范文澜|向敬之的“清史四书” :破解清史的四盘大局( 二 )


《大清定局》就从多尔衮立庙的迷局谈起。那位曾经建州左卫的都督董山,在一场称为斡木河的战事中因为护住了都督印信,才有了后来诸多故事。然而,他却没有能够进入大清太庙序列。这是什么原因呢?李星龄的《春坡堂日月录》绘声绘色地记载了努尔哈赤与袁崇焕的最后一战:努尔哈赤带领部下攻城,结果中了袁崇焕的埋伏,一通大土炮发射之后,他就大败而归了。袁崇焕,如同诸葛亮一般,让人带着礼物和一句话过去,嘲笑他是老将横行不死,自有小将收拾。已经受了重伤的努尔哈赤,收到这样的言语侮辱,直接气死(“懑恚而毙”)。故事果真如此?讲故事的人为何又要如此来说呢?读者自可在《大清定局》中找到答案。

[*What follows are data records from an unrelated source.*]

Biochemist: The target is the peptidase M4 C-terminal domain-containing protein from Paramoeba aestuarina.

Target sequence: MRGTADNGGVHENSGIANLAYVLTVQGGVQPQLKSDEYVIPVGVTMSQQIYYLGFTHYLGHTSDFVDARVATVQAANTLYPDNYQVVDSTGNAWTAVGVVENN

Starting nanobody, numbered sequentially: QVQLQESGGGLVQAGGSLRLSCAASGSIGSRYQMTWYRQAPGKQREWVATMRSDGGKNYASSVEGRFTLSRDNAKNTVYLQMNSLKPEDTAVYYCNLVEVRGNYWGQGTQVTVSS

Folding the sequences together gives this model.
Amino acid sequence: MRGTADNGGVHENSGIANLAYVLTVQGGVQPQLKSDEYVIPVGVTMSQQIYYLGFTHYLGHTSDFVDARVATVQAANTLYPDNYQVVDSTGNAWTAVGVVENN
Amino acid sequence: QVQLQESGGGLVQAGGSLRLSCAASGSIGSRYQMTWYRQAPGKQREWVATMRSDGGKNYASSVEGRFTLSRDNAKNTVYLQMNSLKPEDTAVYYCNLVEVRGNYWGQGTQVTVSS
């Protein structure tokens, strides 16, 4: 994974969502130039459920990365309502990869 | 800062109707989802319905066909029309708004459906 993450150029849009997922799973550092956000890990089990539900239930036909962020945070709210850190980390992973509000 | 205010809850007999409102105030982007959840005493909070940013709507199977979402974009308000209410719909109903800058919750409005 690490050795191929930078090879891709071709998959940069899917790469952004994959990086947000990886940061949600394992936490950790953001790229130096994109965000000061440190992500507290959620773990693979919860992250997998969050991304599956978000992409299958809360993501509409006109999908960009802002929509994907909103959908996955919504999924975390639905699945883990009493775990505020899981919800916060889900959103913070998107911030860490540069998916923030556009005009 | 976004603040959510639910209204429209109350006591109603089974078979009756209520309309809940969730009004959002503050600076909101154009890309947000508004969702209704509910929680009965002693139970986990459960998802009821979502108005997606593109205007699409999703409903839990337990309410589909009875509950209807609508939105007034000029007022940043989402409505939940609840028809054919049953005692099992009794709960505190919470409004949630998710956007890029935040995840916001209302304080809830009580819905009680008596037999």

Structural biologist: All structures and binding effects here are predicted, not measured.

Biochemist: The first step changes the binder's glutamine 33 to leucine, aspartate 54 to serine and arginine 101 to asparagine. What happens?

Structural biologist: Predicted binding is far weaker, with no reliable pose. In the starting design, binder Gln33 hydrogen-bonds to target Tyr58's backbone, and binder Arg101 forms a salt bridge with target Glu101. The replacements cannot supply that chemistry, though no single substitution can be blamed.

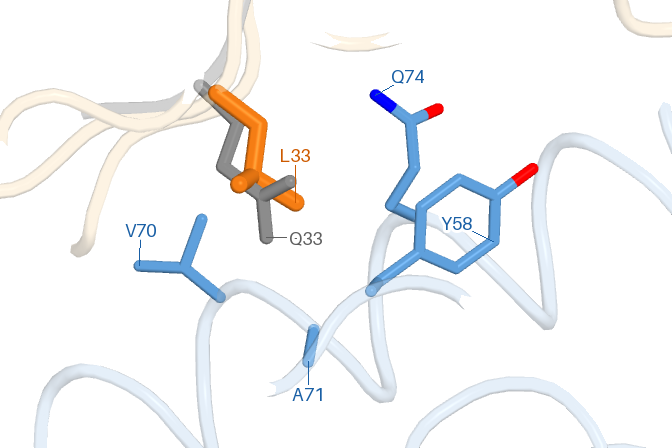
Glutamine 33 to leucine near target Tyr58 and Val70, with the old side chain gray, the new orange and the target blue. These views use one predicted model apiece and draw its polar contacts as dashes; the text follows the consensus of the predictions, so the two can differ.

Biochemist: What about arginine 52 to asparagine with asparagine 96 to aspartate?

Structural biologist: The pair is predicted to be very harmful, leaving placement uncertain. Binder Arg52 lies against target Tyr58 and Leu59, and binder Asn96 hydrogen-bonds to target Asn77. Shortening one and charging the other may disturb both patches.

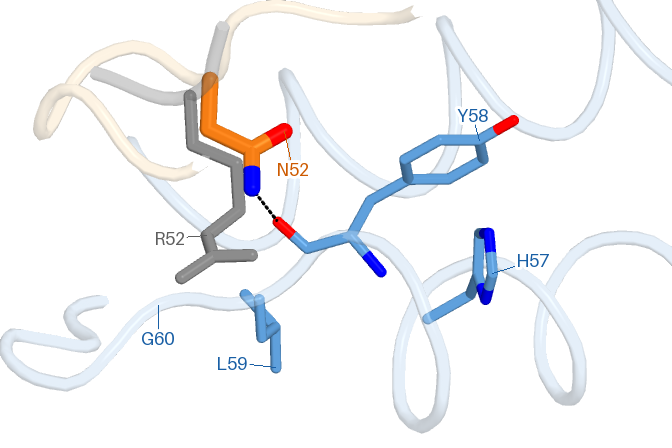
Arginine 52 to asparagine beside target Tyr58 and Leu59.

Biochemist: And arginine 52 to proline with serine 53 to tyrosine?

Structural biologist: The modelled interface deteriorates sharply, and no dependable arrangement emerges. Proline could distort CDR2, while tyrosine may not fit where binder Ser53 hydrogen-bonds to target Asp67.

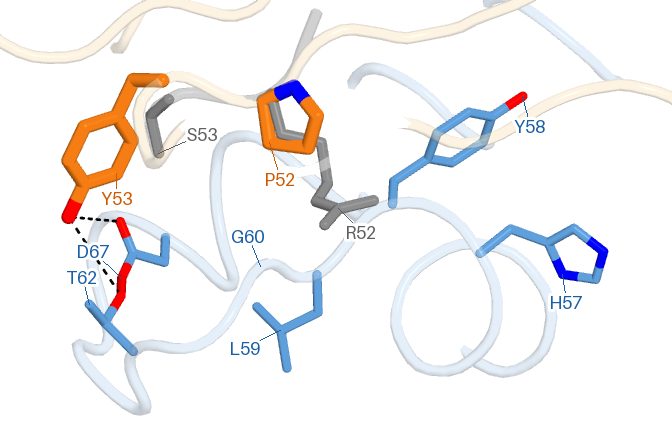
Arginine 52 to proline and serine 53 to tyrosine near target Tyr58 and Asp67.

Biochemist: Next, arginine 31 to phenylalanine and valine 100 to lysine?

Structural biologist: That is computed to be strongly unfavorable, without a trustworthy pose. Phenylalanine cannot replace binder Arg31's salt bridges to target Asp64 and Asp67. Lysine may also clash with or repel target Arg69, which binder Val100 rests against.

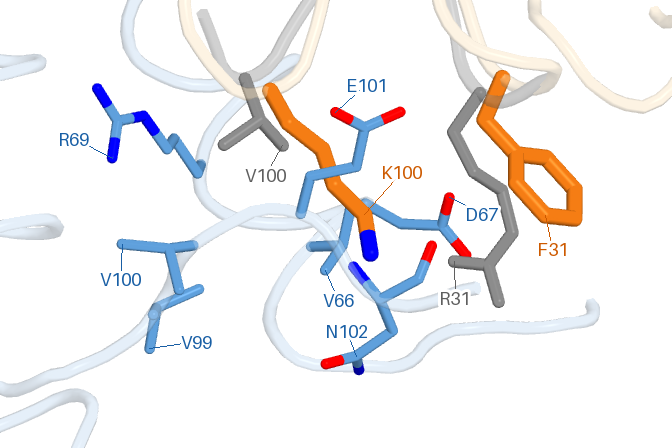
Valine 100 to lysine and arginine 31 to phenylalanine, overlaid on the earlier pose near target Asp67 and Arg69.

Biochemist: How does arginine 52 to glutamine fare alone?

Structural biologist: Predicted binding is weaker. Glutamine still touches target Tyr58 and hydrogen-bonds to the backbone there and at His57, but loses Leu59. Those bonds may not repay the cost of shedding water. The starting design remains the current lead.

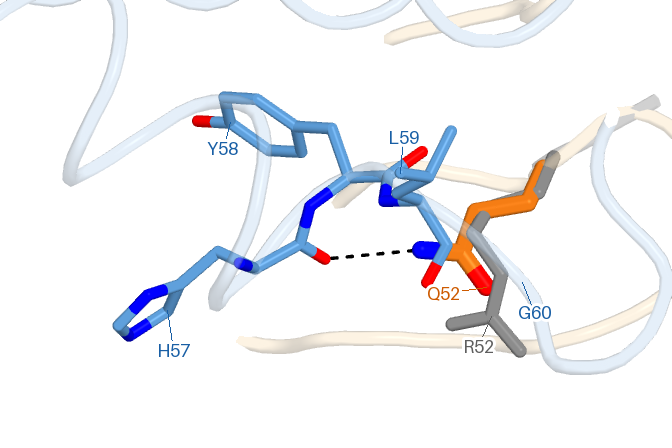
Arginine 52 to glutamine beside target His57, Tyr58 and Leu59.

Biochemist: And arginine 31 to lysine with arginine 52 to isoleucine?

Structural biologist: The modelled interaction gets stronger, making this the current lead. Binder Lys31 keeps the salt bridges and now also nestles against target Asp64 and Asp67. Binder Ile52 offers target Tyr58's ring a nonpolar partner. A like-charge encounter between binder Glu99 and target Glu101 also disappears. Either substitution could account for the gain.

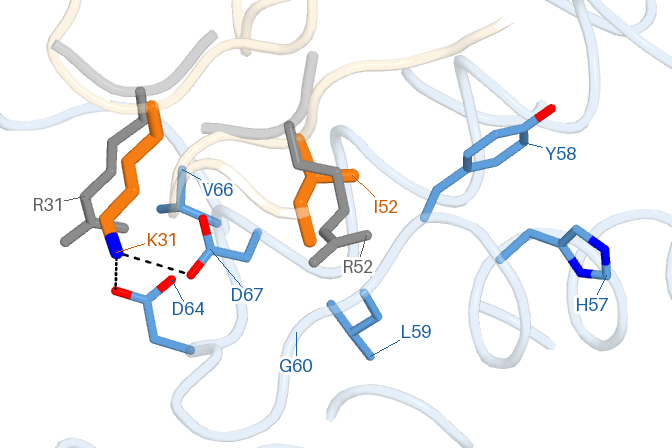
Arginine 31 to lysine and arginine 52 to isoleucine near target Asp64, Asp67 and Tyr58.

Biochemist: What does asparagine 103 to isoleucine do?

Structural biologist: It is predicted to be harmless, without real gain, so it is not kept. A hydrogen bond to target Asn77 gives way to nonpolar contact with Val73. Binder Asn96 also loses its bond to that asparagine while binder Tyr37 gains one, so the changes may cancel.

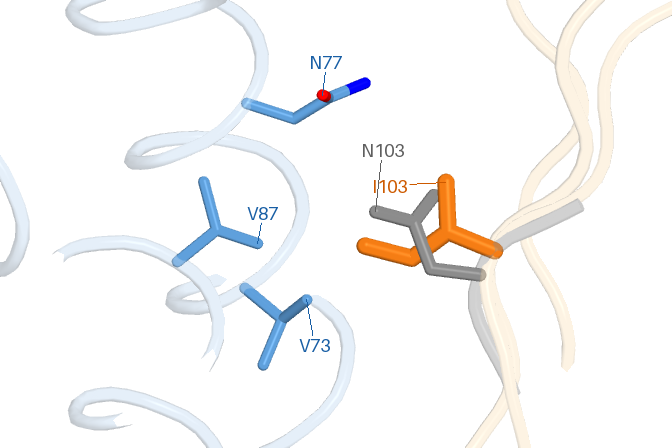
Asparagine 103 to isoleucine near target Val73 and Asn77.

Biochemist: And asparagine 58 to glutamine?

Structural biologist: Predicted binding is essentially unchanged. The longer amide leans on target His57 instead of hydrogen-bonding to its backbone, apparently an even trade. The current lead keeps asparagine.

雍正王朝虽然只有十三年,但故事讲不完。《雍正迷局》中提到了一个叫顾八代的人。顾氏为满洲镶黄旗,上过战场,是马上将军,有运筹帷幄的将才;登过讲坛,是经筵讲官,有论赞文史的学识。他的诗集,由桐城派的大人物方苞校订出版,是为《顾文端公诗节钞》。而他的另一部诗集,《敬一堂诗钞》则有十六卷之多。顾氏能打能写,他的结局如何呢?他并没有成为一代权臣,更别说一代名臣了,他得到的是“浮躁”的评语,这大概是下下的评价了。可是,他最重要的历史角色,还有雍正皇帝的启蒙老师这一项。他去世之后,他的学生却再三表彰他,把他送进了贤良祠。谜一般的故事。

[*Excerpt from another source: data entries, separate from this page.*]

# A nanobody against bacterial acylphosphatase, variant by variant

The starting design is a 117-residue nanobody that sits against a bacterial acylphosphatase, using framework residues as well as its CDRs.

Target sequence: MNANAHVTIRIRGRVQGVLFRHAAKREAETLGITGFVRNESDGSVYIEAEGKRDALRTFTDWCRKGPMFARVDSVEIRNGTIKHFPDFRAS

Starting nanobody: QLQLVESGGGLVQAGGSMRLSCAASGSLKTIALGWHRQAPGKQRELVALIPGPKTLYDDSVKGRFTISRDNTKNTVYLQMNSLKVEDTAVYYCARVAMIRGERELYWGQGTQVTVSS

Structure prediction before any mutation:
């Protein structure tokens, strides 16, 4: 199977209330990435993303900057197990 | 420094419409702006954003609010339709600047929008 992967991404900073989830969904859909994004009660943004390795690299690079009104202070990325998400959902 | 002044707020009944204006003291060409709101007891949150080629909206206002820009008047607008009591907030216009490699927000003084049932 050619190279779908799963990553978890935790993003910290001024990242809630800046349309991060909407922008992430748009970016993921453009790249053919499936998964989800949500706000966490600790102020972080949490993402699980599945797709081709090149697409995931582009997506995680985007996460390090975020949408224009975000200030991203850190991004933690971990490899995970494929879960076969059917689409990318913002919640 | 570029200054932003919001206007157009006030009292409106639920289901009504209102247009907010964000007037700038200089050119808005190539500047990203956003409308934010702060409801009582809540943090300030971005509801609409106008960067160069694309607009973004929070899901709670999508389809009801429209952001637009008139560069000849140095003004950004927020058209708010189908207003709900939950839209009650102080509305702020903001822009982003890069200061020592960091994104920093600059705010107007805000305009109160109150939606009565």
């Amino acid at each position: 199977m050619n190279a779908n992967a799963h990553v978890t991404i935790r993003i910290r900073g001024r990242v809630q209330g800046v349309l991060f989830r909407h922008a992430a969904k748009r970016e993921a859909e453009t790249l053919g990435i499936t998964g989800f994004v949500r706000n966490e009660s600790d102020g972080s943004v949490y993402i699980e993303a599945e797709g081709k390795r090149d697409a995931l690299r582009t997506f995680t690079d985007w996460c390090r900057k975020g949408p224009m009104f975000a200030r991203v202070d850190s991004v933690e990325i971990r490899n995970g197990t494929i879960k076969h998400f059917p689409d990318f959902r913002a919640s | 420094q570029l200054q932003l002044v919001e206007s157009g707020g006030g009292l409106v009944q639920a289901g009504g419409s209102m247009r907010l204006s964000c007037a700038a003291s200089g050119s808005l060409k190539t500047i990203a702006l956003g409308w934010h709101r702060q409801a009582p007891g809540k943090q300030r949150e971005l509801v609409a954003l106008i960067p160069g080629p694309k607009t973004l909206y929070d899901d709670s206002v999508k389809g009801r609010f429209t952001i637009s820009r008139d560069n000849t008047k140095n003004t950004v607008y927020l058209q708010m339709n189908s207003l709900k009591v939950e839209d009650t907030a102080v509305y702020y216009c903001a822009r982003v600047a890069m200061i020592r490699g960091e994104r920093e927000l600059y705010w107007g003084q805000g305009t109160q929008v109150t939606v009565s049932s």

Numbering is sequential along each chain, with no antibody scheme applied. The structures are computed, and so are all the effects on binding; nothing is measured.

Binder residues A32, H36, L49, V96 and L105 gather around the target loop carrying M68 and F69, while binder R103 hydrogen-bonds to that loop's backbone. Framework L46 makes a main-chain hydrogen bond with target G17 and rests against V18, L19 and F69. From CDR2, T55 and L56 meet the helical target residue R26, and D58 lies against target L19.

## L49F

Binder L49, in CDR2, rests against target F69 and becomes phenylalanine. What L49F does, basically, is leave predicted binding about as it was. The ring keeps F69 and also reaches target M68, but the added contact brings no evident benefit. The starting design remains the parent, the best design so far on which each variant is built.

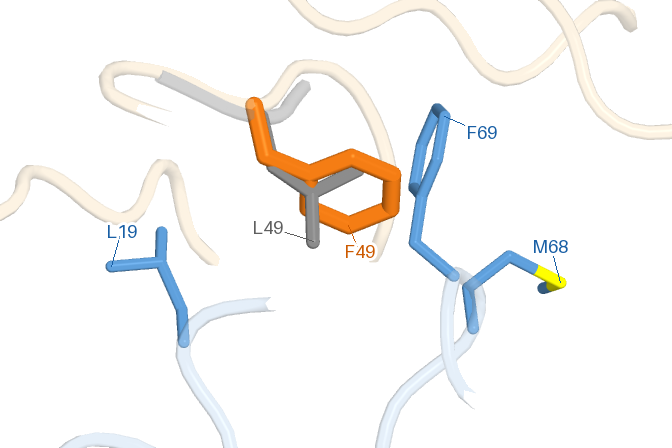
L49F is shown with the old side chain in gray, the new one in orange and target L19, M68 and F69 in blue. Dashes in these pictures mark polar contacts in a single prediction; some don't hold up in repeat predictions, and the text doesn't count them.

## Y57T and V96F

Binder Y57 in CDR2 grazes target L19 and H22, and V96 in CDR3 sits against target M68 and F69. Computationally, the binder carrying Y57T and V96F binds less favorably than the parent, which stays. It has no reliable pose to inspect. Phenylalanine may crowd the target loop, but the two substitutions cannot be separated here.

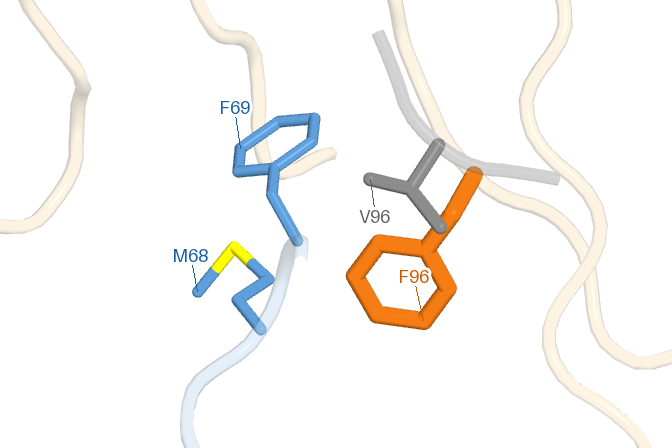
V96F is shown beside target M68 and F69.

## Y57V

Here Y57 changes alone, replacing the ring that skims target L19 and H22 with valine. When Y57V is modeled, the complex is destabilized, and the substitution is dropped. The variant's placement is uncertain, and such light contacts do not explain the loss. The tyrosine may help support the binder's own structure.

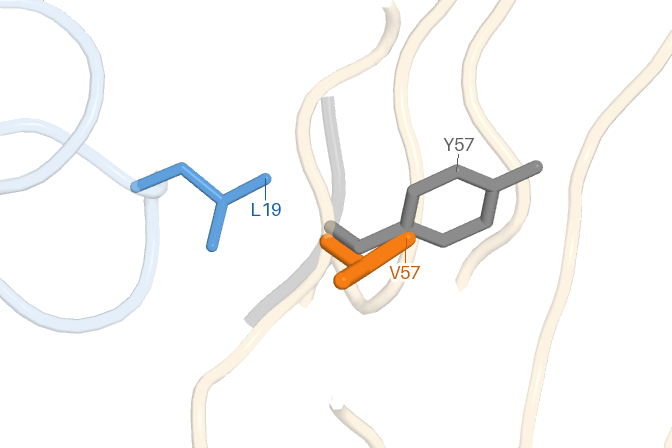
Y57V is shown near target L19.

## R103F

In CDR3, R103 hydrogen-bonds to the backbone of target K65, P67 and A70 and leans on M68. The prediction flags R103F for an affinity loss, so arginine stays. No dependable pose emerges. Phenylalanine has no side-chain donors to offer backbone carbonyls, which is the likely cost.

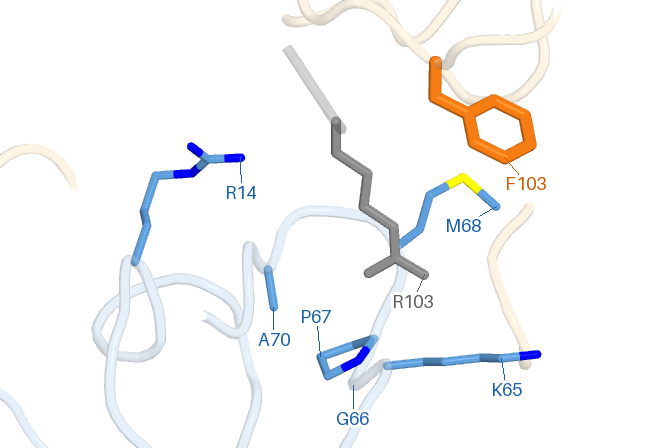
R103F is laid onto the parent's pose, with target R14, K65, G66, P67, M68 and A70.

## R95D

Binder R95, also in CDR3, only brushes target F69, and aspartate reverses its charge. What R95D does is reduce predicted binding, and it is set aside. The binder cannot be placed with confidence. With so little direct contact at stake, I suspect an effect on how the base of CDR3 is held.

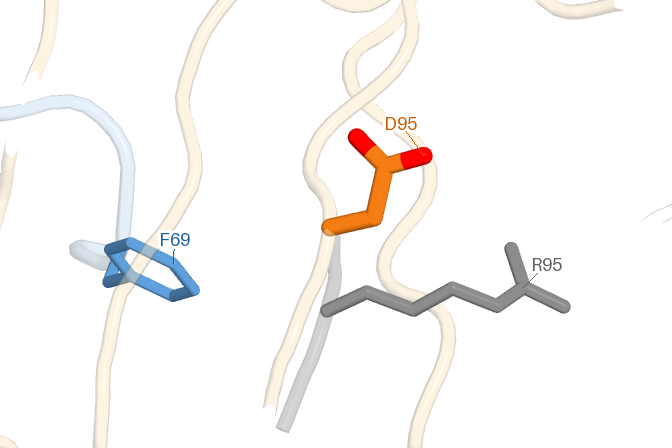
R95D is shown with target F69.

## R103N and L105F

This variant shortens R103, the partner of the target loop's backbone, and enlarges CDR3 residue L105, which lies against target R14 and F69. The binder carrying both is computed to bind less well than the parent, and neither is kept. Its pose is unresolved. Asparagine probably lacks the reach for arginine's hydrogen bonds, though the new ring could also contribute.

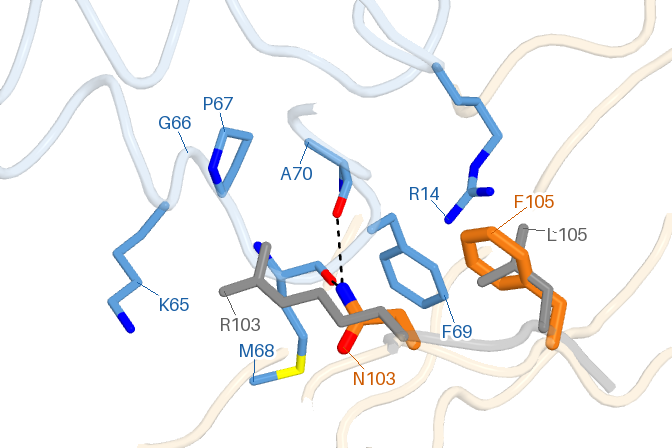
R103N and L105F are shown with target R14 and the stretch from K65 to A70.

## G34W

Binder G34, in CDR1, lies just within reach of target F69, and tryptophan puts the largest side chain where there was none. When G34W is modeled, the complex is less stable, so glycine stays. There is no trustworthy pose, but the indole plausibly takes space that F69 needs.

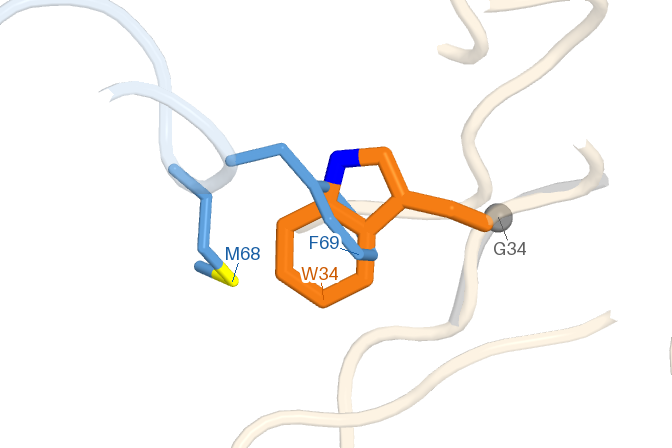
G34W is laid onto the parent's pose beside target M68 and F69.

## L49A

放宽历史的视线,从晚明的数十年混乱纷争,到十八年顺治时代的创制立法,到一个甲子康熙王朝的盛世气象,再到十三年戛然而止的雍正王朝,这一段清朝前期历史之局,是向敬之四部新作聚焦的长时段。他将清代史事融入到现代的思考之中,将当代影视作品与清史故事比对起来,不仅让那些史局有了生机,也让过往重新有了活力。从神化的开局起,他的书中讨论了天命汗努尔哈赤的逆袭建国,讲述了皇太极的改汗称帝,直至多尔衮、顺治帝入关后,从康熙到雍正时代,皇室及其族人如何与士绅官员、世家大族、知识分子一道,将清人的局从弱变强,从乱到治的历史过程。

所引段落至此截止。